We have a tendency nowadays to pathologize the behavior of others. We chalk someone’s actions up to them having some kind of mental illness, instead of bad behavior simply being a part of human personalities. One example of this is the trend on social media of calling everyone we don’t like a narcissist.
Narcissistic Personality Disorder (NPD) is defined as believing yourself to be much more important and special than other people. Many experts consider it to affect about 0.5% of the population. Despite it being a fairly uncommon mental illness, terms like “narcissist” have become short hands for basically saying that someone has “bad person disease.”
On TikTok, a trend has developed surrounding a battle between narcissists and “empaths,” who are supposedly ultra-compassionate. Many videos have been posted describing ways to spot someone with NPD. The signs used to “spot” a narcissist are usually just signs of abuse that can be done by anyone, regardless of mental health status. When the ways of spotting someone with NPD are so generic, and often subjective, it’s easy to see them everywhere. It’s no wonder that it’s become common to say that everyone we don’t like is a narcissist.
Other videos frame this struggle against the perceived onslaught of narcissists as a valiant struggle between good and evil, with the powers of the empaths being the only thing in the way of the dastardly narcissists.

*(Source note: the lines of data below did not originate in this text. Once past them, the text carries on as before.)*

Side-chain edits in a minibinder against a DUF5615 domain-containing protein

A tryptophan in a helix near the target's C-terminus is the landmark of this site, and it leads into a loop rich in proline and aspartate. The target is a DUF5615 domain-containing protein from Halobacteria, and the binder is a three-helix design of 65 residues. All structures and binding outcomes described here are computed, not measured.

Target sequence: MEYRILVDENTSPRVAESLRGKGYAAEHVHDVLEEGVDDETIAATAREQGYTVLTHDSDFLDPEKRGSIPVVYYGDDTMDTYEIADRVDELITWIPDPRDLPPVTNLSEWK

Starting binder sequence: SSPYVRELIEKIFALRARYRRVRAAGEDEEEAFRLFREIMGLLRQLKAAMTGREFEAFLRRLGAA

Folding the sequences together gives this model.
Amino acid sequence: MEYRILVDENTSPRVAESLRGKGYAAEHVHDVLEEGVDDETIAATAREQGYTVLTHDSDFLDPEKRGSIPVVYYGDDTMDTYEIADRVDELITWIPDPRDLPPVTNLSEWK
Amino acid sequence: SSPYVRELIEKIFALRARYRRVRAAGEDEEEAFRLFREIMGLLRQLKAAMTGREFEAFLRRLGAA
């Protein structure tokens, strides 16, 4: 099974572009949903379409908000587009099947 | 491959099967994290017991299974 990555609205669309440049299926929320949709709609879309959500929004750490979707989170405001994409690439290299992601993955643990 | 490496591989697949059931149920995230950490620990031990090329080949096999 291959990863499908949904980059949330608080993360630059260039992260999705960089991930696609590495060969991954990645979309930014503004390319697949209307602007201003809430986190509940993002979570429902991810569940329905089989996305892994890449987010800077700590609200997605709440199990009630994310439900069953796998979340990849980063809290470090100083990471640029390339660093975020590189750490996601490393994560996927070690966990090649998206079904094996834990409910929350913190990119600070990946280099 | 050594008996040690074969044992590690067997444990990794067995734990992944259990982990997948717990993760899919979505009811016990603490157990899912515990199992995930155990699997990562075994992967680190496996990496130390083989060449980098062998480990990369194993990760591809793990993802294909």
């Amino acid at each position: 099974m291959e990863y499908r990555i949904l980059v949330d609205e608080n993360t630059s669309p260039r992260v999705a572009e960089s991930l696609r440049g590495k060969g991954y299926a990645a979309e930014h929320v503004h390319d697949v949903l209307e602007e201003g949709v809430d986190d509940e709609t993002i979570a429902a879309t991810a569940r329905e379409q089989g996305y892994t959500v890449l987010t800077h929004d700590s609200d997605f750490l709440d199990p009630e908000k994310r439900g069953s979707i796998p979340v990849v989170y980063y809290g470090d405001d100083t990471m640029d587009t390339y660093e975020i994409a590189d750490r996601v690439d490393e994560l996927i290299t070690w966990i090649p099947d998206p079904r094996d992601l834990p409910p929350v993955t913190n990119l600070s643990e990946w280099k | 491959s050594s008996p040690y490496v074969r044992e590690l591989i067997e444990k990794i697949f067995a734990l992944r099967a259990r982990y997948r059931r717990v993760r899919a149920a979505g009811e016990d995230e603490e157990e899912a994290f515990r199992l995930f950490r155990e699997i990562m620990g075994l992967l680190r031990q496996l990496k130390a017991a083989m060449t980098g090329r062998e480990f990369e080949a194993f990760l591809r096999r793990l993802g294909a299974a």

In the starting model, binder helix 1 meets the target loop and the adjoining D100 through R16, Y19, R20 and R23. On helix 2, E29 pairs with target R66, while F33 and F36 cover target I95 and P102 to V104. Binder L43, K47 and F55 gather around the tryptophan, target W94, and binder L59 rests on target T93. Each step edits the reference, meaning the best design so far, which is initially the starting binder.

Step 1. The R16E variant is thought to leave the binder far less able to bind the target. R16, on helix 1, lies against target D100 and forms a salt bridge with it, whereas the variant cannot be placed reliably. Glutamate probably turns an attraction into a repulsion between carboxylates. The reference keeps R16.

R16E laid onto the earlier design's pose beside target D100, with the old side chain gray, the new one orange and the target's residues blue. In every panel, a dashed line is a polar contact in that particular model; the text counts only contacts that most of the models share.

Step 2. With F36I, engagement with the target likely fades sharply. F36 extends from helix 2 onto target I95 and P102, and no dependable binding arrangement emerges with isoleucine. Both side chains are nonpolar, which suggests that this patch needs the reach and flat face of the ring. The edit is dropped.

The issue with this is that there is no disease that automatically makes someone a bad person. A mental illness can sometimes make being kind and respectful harder, but that doesn’t mean it decreases the desire to be those things. There is no mental illness that guarantees you will end up a bad person who mistreats others.

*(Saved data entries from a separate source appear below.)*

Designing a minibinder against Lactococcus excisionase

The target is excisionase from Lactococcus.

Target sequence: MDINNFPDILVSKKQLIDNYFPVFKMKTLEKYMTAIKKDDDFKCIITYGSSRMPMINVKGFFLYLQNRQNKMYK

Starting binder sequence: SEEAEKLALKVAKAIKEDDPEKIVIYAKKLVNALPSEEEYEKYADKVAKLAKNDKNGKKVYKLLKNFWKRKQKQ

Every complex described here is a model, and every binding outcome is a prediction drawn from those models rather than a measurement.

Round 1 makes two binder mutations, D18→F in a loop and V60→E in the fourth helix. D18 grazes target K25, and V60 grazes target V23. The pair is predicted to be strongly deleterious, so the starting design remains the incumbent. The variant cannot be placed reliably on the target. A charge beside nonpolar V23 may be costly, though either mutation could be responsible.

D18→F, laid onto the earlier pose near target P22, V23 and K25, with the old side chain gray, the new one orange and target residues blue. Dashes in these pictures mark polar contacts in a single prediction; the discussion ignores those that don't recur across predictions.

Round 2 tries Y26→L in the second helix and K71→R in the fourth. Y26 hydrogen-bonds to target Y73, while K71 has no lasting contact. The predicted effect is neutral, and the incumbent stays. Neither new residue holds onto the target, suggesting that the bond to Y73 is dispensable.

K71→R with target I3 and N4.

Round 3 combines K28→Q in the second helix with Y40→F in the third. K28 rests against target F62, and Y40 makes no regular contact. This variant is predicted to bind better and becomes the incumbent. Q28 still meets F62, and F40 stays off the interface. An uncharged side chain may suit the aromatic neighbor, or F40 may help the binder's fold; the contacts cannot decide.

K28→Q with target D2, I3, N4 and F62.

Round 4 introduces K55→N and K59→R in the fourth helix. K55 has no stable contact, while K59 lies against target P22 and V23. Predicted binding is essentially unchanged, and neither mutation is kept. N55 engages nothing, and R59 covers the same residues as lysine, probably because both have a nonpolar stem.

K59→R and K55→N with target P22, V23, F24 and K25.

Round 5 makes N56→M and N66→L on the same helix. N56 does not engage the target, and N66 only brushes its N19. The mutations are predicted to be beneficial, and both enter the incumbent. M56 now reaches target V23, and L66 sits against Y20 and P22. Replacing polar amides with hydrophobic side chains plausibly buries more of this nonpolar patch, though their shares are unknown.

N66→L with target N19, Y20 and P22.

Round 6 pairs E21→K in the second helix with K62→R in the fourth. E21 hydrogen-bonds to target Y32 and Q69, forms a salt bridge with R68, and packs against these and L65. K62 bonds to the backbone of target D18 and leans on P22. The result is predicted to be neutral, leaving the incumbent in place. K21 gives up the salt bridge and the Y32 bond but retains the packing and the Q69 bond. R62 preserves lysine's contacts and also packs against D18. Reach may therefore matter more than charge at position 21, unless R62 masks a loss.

Mental illnesses are not switches in your brain that you are born with, that go on or off. A more apt description would be that they are groups of symptoms that have been gathered under a name. They are usually caused by a combination of both genetic and environmental factors. Many psychological experts even question whether NPD should be considered a genuine diagnosis at all.
Studies have shown that people who score high on narcissist personality tests are often more confident and resilient, suggesting that it’s an evolutionary trait to help us survive. All of us display mildly narcissistic behaviors sometimes, but that doesn’t make us inherently bad people. Likewise, someone doesn’t have to have a diagnosis to treat someone badly. There’s no health condition that turns someone evil and the assumption that it does can be incredibly harmful. Having NPD or borderline personality disorder or low empathy has nothing to do with your overall morality. To say that it does is increases the stigma surrounding mental illness.

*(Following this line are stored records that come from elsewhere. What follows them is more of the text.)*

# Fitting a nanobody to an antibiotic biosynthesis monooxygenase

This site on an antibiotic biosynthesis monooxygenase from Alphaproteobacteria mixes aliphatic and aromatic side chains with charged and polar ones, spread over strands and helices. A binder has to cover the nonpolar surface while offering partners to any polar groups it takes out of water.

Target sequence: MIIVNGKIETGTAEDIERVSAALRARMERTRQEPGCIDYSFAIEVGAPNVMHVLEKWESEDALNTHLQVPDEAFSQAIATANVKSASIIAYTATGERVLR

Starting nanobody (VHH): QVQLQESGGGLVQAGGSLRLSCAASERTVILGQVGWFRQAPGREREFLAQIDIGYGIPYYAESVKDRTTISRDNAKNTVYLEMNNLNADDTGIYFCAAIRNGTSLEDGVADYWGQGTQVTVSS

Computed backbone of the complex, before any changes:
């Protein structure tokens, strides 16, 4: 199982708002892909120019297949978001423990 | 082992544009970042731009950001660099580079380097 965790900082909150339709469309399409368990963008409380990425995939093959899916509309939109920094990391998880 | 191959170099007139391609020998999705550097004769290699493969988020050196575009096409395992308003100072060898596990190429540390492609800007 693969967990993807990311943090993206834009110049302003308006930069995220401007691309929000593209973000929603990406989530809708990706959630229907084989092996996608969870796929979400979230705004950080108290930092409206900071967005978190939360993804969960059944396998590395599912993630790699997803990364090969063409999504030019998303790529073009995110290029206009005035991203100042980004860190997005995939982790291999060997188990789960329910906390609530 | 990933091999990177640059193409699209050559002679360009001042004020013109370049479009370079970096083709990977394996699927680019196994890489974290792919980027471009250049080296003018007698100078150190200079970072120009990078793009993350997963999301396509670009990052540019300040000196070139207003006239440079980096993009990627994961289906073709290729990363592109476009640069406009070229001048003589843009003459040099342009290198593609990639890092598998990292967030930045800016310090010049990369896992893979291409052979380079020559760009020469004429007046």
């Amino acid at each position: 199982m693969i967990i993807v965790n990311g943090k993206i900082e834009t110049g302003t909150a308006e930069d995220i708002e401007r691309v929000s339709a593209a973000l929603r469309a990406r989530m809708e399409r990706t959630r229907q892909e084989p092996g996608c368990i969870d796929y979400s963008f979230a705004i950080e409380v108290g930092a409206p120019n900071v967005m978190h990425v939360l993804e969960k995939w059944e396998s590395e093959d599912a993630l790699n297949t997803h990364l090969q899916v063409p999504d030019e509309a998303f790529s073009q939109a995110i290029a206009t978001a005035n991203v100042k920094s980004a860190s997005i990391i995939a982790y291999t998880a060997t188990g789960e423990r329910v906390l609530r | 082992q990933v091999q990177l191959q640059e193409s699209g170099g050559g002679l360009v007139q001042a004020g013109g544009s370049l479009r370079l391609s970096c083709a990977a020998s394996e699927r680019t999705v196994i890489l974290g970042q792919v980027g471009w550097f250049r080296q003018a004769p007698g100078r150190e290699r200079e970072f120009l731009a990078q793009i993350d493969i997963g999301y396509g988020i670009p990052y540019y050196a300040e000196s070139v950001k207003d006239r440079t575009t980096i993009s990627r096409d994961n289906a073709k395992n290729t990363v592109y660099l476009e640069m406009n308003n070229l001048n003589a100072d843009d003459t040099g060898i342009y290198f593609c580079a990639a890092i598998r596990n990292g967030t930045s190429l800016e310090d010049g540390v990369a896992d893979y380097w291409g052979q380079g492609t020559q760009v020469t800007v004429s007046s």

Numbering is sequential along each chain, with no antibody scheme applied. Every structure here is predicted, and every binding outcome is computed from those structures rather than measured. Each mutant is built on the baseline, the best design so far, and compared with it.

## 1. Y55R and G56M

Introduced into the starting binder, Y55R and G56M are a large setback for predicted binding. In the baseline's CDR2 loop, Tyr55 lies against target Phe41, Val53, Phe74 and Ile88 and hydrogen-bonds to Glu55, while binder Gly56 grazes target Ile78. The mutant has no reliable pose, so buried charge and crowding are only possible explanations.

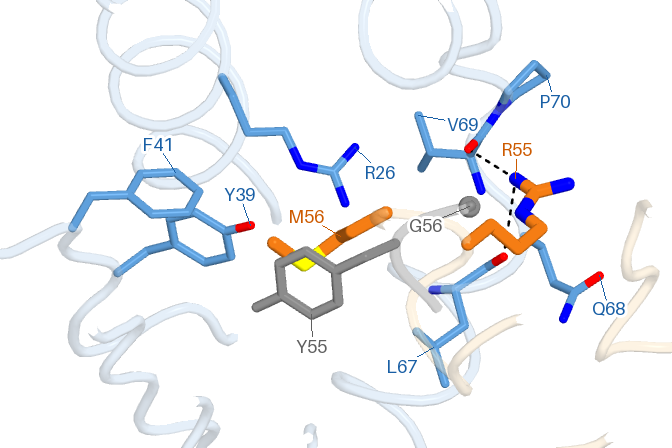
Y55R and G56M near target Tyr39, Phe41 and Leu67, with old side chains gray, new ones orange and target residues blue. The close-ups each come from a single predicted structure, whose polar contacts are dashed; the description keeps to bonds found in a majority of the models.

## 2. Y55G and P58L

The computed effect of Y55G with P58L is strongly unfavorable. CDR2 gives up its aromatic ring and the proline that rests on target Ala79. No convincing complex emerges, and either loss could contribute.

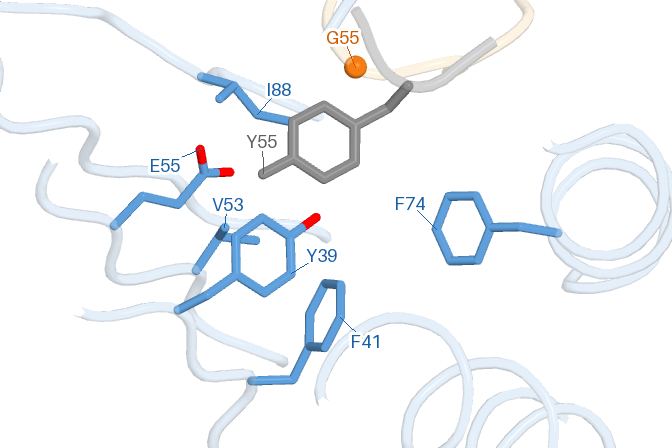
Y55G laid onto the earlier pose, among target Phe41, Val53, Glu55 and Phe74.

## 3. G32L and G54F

Mental illness is often seen as more accepted nowadays than it used to be, but there are limits. Whenever someone has a condition with a bad reputation, or exhibits symptoms that are seen as unsavory, they are quickly demonized the same way mentally ill people always have been.
Often people are driven to assign illnesses–ones like “narcissist” that have become buzzwords online–to those who have abused them as a way of rationalizing it. If you’ve been treated horribly, it’s easier to tell yourself that your abuser was some kind of non-human monster due to something in their brain, instead of acknowledging that they too are an imperfect human being who simply made bad choices.
No one is inherently evil, even if they do have a disorder that makes it difficult for them to interact with others. Sometimes, people just behave badly, and it’s important not to blame that behavior on an illness that people have no control over. There is no such thing as “bad person disease.”